Даже странно как-то.
— Гад, — я уткнулась в грудь своего мужчины, сердито пыхтя. — Гад, козел и сволочь! Умеет же он испортить настроение!
— Это еще цветочки, — задумчиво отозвался Андрюшка, вглядывающийся в темень приусадебного участка. — Он еще долго будет вам нервы портить.
— Сонбэ, у тебя прям талант успокаивать людей.
— Прости, нуна, — Эрик пошкрябал пятерней в кудрях на затылке. — Надо было его давно послать открытым текстом, да все как-то не получалось.
— Фигня-война, главное маневры, — отмахнулась я. — Нам не привыкать. Кристи-и-и-ин… Ты это, как там? Жива после первого боевого крещения в суровых реалиях свободной жизни?
— Жива, — откликнулась она, даже не взглянув в мою сторону. Да и не удивительно: все это время она, обхватив лицо Никиты ладошками, всматривалась в его глаза и более чем странное выражение лица. То ли уныние, то ли скорбь, то ли отрешенность… Я так с разбегу и не разобралась, но помогла сама Крис, проговорившая вдруг четко, спокойно и уверенно. — Мне плевать, кто ты такой на самом деле. Простой охранник, студент или сантехник. Я люблю тебя таким, какой ты есть, запомни это, пожалуйста. И мне не важны твои доходы, уровень жизни и репутация, я просто хочу быть рядом с тобой. С тобой и ни с кем другим. Ты мне веришь?
— Да, — слабо, но все-таки заметно улыбнулся Аверин. Блин, да я аж дышать перестала, дожидаясь его ответа! — Да, Золотко. Я тебе верю.

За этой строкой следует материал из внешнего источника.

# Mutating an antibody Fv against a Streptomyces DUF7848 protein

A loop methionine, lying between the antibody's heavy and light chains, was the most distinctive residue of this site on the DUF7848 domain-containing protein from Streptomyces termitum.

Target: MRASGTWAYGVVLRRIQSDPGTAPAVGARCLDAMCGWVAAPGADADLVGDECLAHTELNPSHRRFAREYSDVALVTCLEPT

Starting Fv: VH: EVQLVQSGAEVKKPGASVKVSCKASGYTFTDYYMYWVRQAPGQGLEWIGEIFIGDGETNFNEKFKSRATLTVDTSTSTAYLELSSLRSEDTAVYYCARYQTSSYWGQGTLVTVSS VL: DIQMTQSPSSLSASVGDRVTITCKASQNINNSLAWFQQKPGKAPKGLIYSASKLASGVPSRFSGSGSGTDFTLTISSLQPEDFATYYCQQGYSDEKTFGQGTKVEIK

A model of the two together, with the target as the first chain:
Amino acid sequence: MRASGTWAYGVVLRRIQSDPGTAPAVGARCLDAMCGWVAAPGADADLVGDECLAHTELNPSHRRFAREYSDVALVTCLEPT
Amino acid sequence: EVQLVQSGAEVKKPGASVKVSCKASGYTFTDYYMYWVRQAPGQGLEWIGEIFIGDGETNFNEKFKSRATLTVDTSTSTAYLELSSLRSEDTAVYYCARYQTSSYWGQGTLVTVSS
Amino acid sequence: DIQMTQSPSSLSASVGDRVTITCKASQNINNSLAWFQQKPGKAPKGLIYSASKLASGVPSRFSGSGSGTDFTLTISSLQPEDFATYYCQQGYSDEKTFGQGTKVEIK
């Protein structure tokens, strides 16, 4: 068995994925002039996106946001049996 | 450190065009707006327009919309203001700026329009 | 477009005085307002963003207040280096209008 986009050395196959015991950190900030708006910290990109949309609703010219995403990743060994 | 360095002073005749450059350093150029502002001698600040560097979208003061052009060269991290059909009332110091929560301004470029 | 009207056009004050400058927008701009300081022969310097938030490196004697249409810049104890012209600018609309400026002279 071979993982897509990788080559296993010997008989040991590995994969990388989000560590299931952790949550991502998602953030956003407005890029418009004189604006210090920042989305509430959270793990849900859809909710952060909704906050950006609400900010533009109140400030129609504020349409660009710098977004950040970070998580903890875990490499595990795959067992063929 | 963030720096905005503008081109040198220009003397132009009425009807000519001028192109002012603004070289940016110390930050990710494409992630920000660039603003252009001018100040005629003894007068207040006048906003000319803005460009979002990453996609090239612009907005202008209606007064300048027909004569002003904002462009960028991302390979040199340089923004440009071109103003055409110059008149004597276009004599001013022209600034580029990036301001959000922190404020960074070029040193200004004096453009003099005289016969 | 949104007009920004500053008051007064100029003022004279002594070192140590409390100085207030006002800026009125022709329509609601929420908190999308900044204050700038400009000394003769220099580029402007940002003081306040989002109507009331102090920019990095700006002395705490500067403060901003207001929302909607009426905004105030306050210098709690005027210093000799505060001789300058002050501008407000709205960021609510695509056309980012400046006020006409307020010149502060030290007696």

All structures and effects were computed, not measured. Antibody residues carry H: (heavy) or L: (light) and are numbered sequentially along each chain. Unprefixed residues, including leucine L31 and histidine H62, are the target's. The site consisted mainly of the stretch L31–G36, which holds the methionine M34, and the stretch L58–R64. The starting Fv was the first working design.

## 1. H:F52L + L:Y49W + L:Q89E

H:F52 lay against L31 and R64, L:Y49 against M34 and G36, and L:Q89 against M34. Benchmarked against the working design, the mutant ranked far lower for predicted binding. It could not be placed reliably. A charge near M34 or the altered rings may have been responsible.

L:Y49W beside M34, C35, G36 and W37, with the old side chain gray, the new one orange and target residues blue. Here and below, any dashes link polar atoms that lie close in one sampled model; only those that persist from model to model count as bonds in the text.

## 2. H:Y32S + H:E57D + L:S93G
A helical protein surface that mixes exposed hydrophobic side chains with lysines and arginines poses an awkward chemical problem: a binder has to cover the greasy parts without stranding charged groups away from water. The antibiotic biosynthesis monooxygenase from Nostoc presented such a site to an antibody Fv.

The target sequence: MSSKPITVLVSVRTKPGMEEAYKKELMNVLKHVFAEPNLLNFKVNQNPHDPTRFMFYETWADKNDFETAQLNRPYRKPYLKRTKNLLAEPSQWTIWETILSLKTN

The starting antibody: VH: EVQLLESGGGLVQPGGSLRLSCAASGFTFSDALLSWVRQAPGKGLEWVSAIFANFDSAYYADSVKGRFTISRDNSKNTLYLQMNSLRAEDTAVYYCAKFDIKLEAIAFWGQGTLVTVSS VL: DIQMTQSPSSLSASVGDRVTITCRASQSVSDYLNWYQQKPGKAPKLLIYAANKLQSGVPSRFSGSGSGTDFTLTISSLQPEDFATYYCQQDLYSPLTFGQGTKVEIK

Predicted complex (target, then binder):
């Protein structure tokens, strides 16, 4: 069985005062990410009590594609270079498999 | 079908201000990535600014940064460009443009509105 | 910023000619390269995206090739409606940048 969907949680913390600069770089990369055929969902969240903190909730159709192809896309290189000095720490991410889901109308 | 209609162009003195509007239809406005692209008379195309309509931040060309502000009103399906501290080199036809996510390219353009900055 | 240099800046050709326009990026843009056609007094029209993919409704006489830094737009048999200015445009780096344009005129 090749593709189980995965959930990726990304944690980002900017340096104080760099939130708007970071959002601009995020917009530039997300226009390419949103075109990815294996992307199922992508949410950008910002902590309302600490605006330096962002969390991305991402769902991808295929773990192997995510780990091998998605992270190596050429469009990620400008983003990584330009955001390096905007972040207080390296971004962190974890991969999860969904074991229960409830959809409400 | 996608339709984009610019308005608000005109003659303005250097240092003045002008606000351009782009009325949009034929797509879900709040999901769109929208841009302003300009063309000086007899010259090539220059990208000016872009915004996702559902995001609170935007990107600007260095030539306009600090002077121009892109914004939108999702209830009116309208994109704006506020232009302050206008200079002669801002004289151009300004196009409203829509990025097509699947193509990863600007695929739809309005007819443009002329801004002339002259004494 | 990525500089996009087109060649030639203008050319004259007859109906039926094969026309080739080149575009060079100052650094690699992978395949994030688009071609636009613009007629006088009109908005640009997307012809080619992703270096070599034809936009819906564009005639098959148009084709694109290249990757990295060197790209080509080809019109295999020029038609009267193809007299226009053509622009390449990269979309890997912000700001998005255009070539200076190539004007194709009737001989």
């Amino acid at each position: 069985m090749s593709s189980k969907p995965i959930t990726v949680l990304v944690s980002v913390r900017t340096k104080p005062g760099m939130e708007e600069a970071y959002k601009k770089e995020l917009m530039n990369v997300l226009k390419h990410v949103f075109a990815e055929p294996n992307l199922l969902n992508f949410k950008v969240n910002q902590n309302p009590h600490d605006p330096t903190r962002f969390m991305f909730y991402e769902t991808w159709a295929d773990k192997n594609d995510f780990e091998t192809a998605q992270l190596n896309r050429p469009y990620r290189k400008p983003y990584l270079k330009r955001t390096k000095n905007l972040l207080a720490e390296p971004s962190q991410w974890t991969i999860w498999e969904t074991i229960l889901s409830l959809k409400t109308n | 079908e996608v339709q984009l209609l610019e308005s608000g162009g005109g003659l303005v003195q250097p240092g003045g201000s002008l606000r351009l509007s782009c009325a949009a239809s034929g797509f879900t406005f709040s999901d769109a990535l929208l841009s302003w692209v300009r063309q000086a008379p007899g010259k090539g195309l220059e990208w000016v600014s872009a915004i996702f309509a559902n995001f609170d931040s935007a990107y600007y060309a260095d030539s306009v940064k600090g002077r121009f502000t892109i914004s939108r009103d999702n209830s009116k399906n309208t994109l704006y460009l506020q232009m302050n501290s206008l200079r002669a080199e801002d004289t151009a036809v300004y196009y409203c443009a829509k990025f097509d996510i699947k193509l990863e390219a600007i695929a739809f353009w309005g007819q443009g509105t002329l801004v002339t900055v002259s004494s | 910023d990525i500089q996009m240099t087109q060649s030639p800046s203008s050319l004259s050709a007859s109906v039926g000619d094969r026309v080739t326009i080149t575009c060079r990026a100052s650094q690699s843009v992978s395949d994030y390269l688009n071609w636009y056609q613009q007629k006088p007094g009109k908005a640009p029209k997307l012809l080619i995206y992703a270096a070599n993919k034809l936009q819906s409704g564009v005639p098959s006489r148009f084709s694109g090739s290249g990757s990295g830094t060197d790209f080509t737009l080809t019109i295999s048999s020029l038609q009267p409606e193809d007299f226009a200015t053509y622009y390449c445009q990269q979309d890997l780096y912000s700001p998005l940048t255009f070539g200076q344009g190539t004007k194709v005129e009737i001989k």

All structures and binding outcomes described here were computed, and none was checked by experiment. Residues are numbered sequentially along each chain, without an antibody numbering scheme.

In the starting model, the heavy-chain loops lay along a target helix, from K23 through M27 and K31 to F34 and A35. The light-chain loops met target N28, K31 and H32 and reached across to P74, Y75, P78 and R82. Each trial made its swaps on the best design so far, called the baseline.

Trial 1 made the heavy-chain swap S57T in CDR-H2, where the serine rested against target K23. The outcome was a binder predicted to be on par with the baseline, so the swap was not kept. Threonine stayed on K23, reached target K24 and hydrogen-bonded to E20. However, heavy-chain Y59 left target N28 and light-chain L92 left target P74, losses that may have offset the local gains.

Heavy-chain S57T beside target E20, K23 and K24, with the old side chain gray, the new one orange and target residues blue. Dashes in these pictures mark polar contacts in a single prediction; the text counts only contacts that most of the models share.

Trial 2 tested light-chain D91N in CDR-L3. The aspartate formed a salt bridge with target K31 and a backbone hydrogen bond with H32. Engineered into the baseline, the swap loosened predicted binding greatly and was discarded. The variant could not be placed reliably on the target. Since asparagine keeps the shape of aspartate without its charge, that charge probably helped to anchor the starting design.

— Ур-р-ра-а-а-а! — моя нескромная светлость аж запрыгала от радости, наблюдая, как целуется сладкая парочка, прошедшая, наверное, самое тяжелое из их прошлых и будущих испытаний. Что поделать, доверие, увы, штука хрупкая и очень, очень зыбкая… Я-то знаю, о чем говорю! — Теперь сие событие нужно отметить! Кто «за»?